Los chips de plátano son un aperitivo popular, especialmente en regiones tropicales, y se pueden preparar fácilmente en casa. Los plátanos cortados en rodajas finas se fríen hasta quedar perfectamente crujientes, creando un snack salado, sabroso y ligeramente dulce. Son ideales para picar, añadir a mezclas de frutos secos o incluso servir como acompañamiento de sándwiches.
Pela los plátanos con cuidado y sumérgelos en un bol con agua fría para evitar que se oxiden.
En un bol aparte, mezcla la cúrcuma en polvo y la sal con una taza de agua. Reserva.
Usa una mandolina o un cuchillo afilado para cortar los plátanos en rodajas finas y uniformes. Procura que todas las rodajas tengan el mismo grosor para que se frían de manera uniforme.
A medida que cortes, coloca las rodajas de plátano nuevamente en el agua fría para evitar que se oscurezcan.
Calienta aceite en una sartén profunda o wok a fuego medio.
Escurre las rodajas de plátano y sécalas con un paño de cocina limpio o papel absorbente.
Fríe un puñado de rodajas de plátano a la vez, asegurándote de no llenar demasiado la sartén.

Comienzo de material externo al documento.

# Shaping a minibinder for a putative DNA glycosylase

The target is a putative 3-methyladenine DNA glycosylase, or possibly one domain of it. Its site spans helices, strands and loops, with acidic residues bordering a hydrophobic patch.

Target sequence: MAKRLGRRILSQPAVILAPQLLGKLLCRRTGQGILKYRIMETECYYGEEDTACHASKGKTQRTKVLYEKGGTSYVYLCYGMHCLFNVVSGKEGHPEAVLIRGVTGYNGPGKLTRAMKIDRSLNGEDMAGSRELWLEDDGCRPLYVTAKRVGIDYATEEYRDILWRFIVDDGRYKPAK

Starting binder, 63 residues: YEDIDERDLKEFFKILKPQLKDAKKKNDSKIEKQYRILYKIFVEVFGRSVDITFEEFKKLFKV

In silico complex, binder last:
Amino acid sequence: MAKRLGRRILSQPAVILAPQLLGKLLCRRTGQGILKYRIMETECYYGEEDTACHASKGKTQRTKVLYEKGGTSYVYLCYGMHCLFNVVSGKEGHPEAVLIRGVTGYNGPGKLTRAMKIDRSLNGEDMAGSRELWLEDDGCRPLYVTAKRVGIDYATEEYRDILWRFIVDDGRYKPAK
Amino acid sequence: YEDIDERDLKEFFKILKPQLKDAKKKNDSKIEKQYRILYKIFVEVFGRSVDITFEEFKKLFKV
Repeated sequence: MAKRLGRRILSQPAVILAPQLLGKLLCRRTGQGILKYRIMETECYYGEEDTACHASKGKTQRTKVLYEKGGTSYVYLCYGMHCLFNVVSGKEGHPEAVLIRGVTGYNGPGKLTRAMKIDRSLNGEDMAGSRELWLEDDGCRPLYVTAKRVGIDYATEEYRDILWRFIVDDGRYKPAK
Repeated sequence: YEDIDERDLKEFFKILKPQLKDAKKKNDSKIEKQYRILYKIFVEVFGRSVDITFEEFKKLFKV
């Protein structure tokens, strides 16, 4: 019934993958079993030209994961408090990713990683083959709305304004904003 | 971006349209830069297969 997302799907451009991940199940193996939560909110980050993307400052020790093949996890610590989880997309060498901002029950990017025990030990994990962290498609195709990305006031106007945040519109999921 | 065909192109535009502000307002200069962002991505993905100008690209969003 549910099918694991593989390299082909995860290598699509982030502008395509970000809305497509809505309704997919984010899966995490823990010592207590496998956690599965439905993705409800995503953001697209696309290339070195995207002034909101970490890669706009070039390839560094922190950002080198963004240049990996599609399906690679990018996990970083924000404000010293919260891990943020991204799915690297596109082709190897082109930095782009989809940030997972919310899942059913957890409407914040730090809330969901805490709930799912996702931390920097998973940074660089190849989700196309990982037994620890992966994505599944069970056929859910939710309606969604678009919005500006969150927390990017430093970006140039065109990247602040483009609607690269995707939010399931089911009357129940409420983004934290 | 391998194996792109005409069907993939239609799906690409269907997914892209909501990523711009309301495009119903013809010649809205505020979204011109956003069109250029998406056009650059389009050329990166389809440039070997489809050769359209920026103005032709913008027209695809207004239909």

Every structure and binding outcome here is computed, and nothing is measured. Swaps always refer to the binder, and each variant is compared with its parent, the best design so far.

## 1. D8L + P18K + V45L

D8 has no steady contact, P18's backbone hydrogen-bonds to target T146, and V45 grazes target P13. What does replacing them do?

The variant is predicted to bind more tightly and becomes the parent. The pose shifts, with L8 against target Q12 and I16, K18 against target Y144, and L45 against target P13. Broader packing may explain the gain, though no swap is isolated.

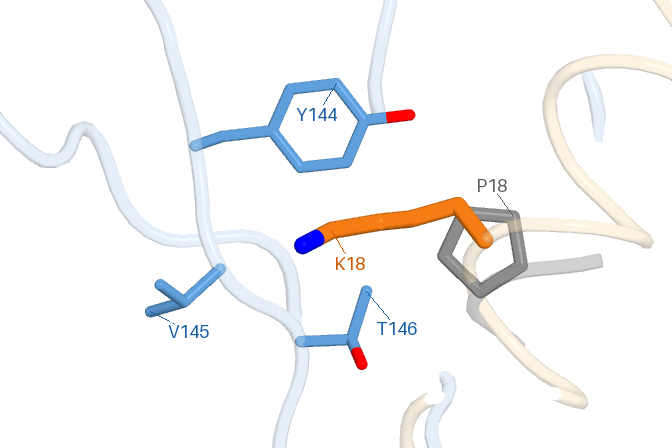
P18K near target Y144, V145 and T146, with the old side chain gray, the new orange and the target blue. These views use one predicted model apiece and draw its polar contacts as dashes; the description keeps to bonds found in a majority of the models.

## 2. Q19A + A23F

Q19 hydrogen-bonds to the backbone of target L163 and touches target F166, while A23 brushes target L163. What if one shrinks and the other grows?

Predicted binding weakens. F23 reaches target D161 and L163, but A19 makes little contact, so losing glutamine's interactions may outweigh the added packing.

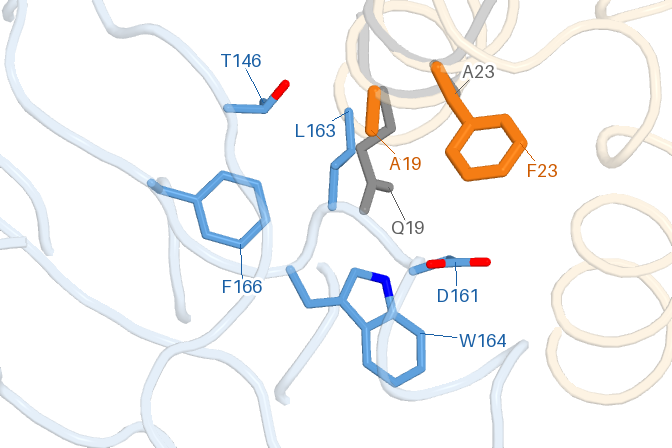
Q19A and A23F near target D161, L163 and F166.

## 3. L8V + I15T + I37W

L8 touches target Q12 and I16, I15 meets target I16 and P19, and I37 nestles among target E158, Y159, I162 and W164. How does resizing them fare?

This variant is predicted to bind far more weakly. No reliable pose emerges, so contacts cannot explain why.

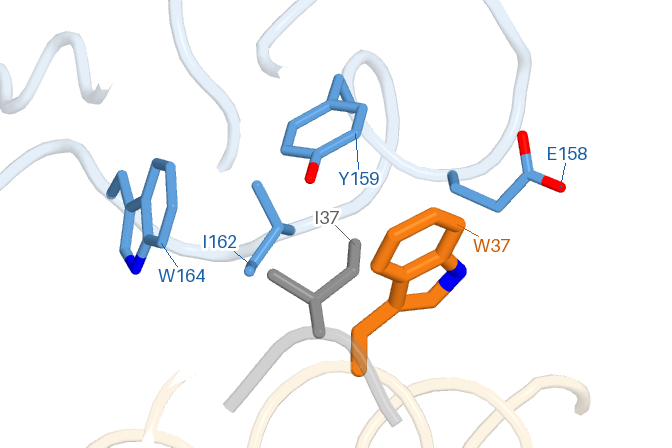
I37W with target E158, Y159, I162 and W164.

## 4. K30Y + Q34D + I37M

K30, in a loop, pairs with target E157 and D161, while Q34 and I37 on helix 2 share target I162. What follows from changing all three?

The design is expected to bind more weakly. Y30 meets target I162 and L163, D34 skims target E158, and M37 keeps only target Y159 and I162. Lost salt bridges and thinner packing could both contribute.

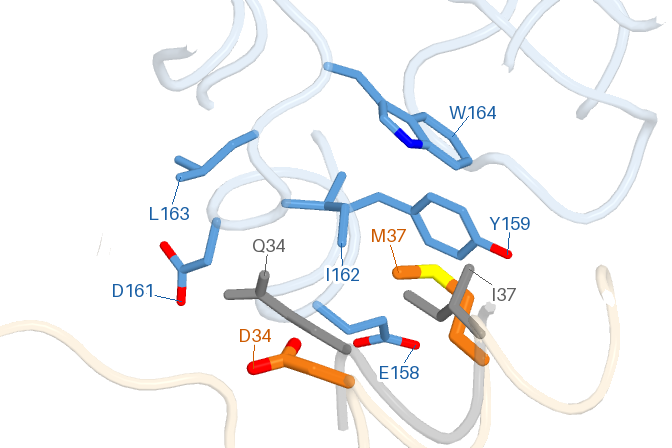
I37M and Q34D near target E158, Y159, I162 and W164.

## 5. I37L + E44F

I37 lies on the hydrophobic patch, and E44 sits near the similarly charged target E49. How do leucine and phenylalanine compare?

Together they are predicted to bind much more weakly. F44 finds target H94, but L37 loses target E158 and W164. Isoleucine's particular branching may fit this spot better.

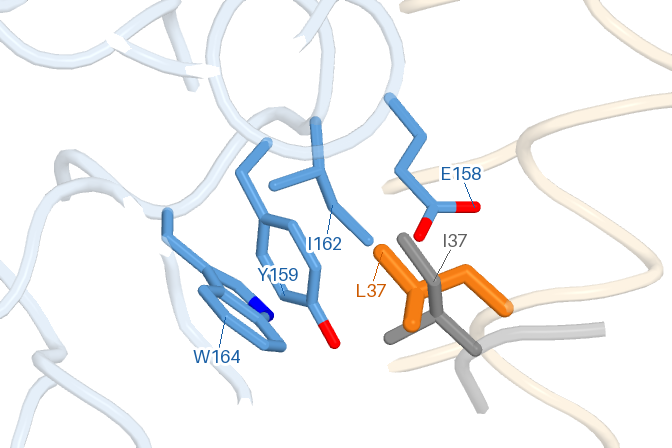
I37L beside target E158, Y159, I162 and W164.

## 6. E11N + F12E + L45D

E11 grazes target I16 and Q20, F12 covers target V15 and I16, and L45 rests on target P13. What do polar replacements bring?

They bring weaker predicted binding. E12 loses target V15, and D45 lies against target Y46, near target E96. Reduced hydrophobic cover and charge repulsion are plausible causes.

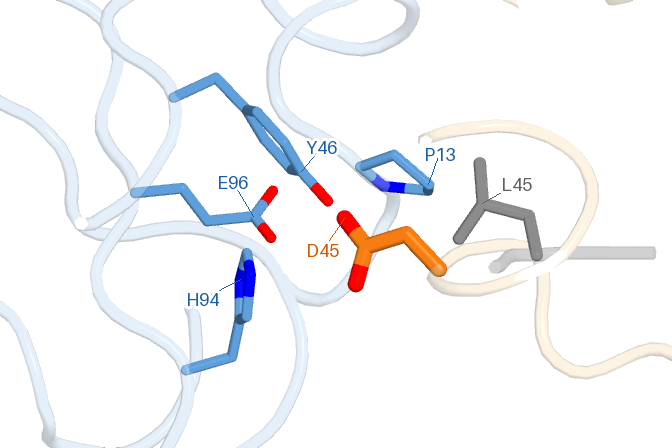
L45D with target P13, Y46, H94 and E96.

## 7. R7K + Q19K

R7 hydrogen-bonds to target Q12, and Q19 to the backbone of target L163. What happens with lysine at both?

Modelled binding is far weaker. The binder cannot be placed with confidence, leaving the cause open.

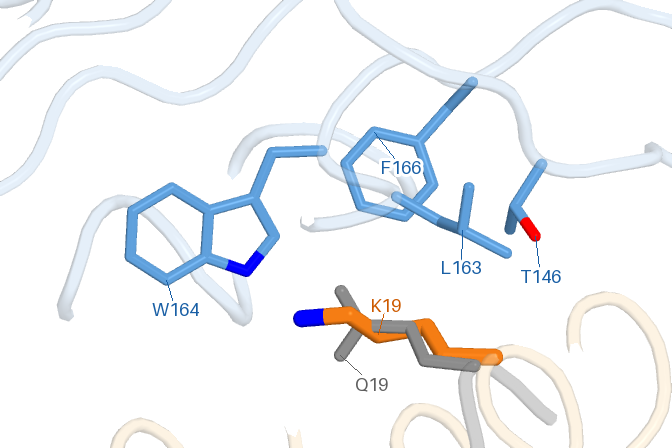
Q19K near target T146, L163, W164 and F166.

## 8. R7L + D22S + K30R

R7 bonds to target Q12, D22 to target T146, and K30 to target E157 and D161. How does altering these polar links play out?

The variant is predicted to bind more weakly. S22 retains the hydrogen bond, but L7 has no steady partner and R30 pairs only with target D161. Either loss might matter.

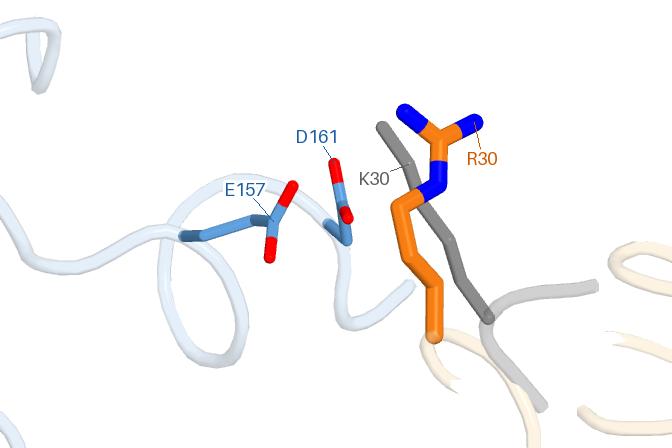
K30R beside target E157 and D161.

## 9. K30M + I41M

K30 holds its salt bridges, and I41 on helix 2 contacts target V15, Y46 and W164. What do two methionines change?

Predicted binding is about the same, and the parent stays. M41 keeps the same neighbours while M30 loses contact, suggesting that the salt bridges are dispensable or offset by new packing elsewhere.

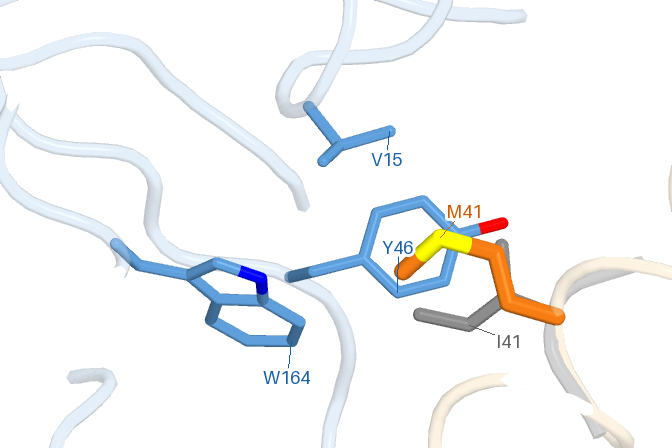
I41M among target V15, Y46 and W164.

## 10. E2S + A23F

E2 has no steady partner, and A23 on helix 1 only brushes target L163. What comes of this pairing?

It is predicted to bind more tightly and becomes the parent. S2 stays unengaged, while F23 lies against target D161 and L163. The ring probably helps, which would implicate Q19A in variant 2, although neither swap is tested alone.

Remueve ocasionalmente para que se frían de manera uniforme.
Fríe hasta que los chips estén dorados y crujientes (aproximadamente 3-5 minutos).
Tan pronto como retires los chips del aceite, rocíalos con unas gotas de la mezcla de cúrcuma y sal. Ten cuidado, ya que esto puede causar salpicaduras de aceite.
Escurre los chips en papel absorbente para eliminar el exceso de aceite.
Una vez que los chips estén fríos, espolvorea con sal adicional y pimienta negra (opcional) para realzar el sabor.
Usa plátanos firmes y verdes para obtener esa textura crujiente. Los plátanos demasiado maduros pueden resultar en chips blandos.
Asegúrate de que el aceite esté lo suficientemente caliente (aproximadamente 175°C). Si el aceite está demasiado frío, los chips absorberán más aceite y quedarán grasosos.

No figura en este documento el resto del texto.